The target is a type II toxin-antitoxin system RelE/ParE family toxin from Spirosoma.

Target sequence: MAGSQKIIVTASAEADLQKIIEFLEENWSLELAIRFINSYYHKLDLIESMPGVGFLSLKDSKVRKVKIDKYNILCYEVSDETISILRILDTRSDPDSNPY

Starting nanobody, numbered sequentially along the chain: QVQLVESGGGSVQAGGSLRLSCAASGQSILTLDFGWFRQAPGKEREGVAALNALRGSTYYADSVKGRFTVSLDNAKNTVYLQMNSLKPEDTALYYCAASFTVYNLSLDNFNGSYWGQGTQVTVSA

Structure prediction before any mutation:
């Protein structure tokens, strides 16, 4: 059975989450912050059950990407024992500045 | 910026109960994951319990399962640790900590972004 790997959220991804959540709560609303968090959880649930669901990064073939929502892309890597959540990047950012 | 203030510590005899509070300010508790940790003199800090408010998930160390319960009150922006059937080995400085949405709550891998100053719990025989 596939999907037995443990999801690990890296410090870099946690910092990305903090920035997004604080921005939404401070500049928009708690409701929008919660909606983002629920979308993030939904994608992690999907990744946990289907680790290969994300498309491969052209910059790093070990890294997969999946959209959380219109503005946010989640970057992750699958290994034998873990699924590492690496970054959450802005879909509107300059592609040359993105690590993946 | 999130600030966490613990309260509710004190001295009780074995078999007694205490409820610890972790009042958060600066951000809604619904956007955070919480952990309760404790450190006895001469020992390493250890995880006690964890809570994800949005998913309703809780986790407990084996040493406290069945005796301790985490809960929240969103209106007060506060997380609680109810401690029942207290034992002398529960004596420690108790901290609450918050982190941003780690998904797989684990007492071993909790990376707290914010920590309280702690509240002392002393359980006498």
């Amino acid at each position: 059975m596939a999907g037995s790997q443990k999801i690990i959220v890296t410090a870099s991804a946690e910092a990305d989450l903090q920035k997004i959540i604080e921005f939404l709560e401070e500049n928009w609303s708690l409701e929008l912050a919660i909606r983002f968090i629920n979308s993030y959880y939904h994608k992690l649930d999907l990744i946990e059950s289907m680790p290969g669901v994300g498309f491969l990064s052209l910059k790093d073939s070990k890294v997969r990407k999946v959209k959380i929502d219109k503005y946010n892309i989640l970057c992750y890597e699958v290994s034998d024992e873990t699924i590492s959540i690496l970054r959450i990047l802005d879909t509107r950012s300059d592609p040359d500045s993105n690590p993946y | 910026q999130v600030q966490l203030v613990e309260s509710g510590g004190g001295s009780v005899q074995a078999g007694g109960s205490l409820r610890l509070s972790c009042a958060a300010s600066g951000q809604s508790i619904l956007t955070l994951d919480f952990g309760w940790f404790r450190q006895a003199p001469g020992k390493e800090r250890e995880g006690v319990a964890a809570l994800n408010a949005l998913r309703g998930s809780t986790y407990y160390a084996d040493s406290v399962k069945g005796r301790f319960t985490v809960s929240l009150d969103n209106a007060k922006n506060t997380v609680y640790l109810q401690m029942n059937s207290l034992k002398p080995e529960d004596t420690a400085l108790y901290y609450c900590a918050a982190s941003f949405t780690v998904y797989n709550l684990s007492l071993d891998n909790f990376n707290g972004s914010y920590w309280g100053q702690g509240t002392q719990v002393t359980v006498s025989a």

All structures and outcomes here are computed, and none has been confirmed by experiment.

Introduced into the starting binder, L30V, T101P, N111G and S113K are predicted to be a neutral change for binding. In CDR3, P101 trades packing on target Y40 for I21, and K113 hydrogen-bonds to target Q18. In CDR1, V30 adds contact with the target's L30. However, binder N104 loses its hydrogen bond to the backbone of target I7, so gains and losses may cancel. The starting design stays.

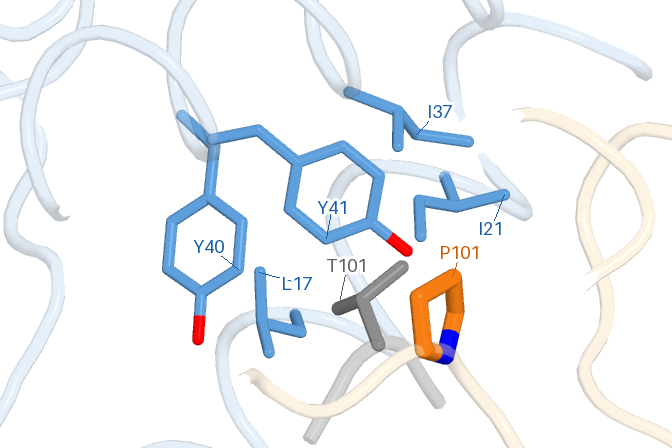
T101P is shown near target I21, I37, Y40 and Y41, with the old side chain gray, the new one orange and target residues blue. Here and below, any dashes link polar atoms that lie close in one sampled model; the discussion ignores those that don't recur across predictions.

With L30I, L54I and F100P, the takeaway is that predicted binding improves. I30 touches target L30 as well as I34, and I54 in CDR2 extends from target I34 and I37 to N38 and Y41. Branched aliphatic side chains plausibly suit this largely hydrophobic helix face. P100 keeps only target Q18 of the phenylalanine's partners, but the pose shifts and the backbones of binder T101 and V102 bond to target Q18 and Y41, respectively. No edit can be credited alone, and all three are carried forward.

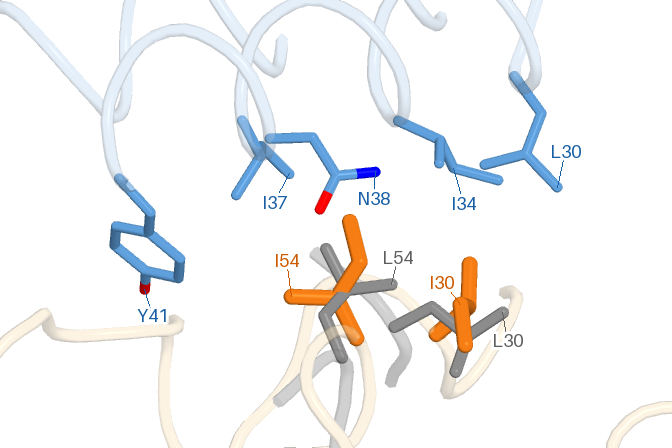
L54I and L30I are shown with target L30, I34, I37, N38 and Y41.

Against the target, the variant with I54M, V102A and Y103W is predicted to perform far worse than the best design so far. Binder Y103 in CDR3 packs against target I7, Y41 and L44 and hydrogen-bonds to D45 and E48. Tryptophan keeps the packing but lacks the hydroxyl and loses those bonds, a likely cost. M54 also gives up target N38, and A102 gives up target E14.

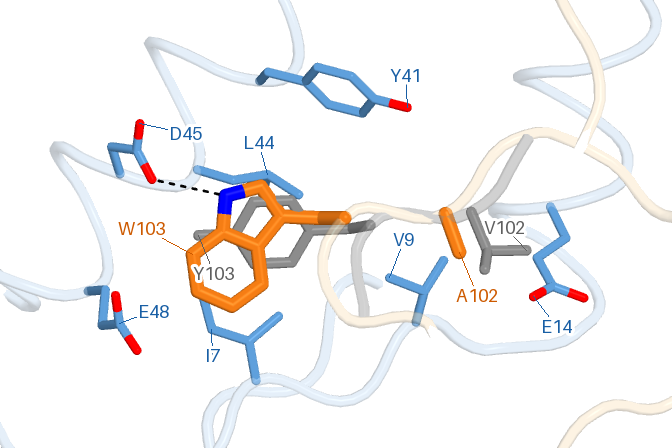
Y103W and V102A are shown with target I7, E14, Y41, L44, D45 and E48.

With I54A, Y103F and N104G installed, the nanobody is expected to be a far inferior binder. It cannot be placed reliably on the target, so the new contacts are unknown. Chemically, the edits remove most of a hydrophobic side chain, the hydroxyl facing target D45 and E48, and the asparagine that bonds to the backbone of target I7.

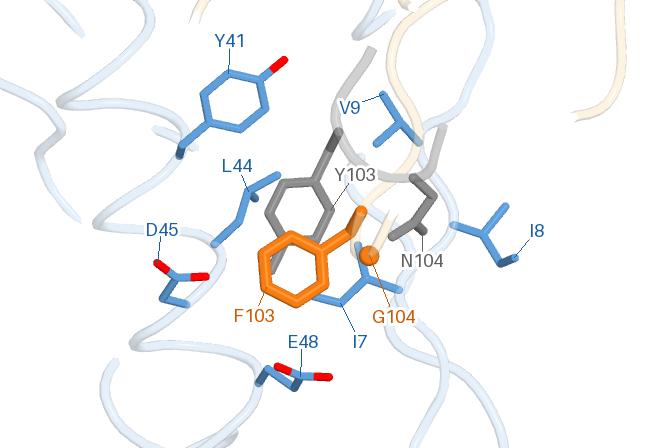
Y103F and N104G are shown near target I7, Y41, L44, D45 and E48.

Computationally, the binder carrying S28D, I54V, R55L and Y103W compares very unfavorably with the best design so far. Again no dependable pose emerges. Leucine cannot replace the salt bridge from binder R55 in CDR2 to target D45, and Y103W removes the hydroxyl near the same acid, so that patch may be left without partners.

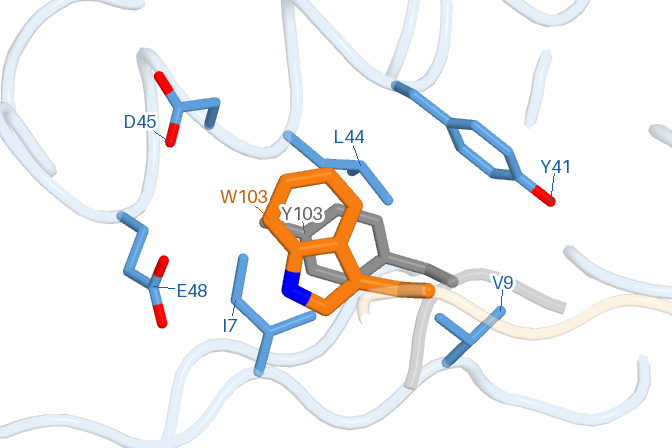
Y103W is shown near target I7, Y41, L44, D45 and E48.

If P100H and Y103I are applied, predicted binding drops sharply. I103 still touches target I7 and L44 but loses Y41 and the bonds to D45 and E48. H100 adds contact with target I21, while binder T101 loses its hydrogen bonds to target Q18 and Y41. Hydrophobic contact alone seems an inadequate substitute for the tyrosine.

——————

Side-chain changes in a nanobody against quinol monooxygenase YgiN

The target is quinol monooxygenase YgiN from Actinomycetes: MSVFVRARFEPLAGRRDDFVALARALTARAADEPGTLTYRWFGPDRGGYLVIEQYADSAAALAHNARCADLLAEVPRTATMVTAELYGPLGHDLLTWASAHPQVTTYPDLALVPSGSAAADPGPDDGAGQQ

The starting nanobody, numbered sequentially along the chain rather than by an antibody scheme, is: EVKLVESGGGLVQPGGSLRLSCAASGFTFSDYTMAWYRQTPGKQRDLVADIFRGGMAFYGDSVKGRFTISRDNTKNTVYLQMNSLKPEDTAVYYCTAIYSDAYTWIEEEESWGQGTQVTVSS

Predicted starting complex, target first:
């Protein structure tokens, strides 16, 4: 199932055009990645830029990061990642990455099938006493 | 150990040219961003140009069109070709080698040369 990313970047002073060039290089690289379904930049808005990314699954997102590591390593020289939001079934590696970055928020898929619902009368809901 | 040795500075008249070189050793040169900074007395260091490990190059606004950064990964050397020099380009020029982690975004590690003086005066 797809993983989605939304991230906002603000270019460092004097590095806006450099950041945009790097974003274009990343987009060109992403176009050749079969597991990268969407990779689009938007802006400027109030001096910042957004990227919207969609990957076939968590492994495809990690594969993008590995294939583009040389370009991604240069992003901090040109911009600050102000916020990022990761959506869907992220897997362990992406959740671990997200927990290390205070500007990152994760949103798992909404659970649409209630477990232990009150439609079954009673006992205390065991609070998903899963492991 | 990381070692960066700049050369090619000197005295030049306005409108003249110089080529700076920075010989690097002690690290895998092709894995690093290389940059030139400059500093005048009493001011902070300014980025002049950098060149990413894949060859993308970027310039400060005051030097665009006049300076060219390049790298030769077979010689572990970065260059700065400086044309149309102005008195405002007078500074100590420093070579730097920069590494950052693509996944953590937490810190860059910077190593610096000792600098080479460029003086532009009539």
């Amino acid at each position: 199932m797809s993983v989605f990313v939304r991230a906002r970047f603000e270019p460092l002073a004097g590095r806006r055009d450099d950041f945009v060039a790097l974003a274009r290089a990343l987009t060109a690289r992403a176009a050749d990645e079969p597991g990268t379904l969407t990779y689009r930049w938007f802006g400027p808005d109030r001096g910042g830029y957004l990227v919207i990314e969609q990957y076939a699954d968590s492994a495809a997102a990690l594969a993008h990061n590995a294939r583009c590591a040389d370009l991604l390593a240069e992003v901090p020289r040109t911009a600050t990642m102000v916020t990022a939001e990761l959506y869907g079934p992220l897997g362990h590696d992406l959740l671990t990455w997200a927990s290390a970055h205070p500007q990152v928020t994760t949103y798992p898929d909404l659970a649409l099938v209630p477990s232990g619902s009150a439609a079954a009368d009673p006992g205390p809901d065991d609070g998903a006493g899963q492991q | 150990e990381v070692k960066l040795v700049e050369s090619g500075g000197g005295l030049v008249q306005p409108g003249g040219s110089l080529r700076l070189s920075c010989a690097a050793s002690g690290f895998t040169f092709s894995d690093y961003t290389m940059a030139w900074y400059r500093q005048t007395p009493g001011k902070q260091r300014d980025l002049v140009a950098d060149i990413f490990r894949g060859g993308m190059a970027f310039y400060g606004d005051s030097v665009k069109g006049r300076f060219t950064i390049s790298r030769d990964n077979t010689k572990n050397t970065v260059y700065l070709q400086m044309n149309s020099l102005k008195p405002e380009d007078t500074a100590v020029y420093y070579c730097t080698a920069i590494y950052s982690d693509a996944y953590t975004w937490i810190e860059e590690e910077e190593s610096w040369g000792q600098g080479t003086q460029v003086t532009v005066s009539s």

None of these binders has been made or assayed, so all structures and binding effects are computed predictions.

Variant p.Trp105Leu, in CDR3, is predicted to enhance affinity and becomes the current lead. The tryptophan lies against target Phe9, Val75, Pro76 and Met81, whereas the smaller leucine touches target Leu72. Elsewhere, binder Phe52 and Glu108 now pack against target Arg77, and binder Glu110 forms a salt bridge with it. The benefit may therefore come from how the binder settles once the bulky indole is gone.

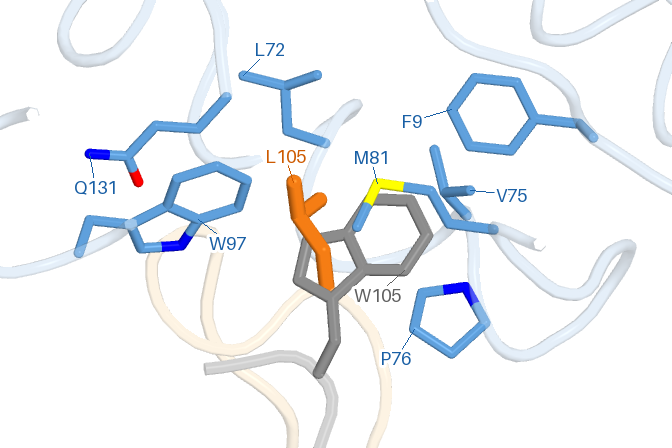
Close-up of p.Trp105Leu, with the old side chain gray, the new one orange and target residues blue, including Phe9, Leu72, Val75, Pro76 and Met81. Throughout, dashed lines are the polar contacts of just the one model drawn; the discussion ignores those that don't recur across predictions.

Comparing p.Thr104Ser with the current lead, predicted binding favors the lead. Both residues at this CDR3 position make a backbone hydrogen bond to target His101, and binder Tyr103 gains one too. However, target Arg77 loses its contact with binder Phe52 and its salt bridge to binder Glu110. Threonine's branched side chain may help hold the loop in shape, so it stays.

——————

• [PROBLEM REQUIREMENTS]:
Whenever the string "sequentially" shows up in a line of the entries, copy that line.

• [RESPONSE BELOW]:
Starting nanobody, numbered sequentially along the chain: QVQLVESGGGSVQAGGSLRLSCAASGQSILTLDFGWFRQAPGKEREGVAALNALRGSTYYADSVKGRFTVSLDNAKNTVYLQMNSLKPEDTALYYCAASFTVYNLSLDNFNGSYWGQGTQVTVSA
The starting nanobody, numbered sequentially along the chain rather than by an antibody scheme, is: EVKLVESGGGLVQPGGSLRLSCAASGFTFSDYTMAWYRQTPGKQRDLVADIFRGGMAFYGDSVKGRFTISRDNTKNTVYLQMNSLKPEDTAVYYCTAIYSDAYTWIEEEESWGQGTQVTVSS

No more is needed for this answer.